Thursday, June 18, 2009

engaged not


I think life is trying to make a point with me. In the past month, two of the women I work closely with have gotten engaged.

Both times it left me feeling sad, which really isn't how I'd like to react to someone's good news. I faked happiness for their sake, of course, which any friend would do. But inside, I dropped several notches on the scale of contentedness with how-my-life-is-going. Well maybe not my entire life, per se, but for sure my relationship with Rob.

If it came right down to it, I could not say yes if Rob proposed to me now anyway. (Which is pretty ludicrous to even imagine. He is so not ready to get into anything that he doesn't have all the answers to up front.) For me, I would have to say no right now only because my daughters are not settled with everything yet. But I feel like a permanent partnership with him is the direction I've wanted and been headed for.
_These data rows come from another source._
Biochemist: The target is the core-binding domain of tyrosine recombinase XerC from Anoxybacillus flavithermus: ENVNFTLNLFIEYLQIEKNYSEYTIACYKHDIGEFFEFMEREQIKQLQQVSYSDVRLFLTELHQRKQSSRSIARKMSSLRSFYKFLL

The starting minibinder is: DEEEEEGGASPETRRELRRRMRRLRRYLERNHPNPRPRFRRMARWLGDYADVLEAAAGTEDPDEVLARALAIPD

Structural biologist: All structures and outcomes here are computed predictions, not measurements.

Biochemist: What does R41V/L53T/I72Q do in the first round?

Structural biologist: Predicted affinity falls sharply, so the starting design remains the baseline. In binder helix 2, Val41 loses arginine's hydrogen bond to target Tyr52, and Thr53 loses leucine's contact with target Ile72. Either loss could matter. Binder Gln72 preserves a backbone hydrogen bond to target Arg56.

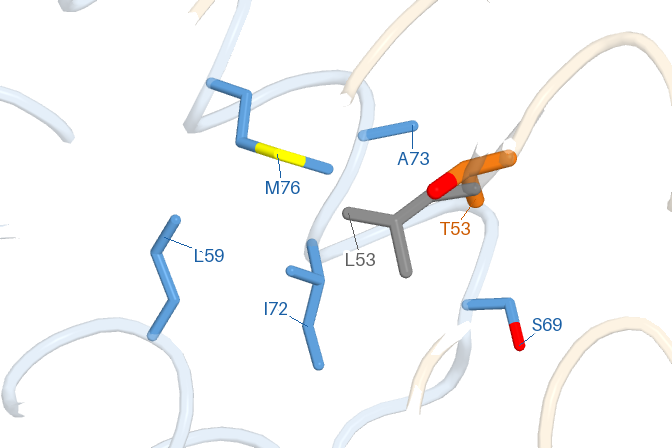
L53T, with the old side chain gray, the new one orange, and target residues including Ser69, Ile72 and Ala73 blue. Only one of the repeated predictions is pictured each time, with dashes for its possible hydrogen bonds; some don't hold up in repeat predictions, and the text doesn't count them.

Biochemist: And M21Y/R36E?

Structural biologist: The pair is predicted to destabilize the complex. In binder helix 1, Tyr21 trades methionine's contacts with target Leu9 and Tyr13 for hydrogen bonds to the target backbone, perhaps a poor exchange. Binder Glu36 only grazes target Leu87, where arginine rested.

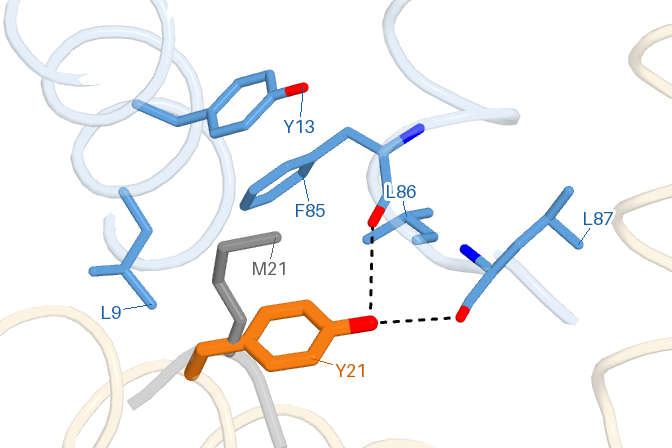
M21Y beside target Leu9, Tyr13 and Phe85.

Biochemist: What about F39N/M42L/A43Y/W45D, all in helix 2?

For Rob, there seems to be a lot more reasons why we should keep our lives separate. I'm feeling a little resentful. And maybe even thankful, because I'm starting to see him in a different light.

I lay in bed last night thinking he may not be the right one for me. It breaks my heart to actually write those words, because I've spent a long time feeling like we would be spending our lives together. I had taken many months and made a big step to allow myself to feel that way. I really was committed to making a life with him. Now to say the contrary seems like I'm actually making it official. The beginning of the end. Do I want to do this??

Yesterday I started shopping for a ring to buy Christie for her 8th grade graduation present. I tend to avoid jewelry stores, mostly because I am not an extravagant person and seldom buy jewelry for anyone. But she specifically asked for one. As I was looking at rings I found myself loving quite a few. I even tried some on for fun! I didn't find a ring for Christie during that shopping trip, but I did have a brilliant thought.

The hell with waiting for a beautiful ring as a gift. I think I'll buy myself one. And I'll wear it proudly knowing it was from someone who loves me very much. Me.

1 comment:

B said...

Just because he isn't ready to make a commitment of that level doesn't mean it won't happen; however, you may indeed be right... He may not be the right one. But perhaps he is also feeling some of the same feelings as you. Ever think to ask?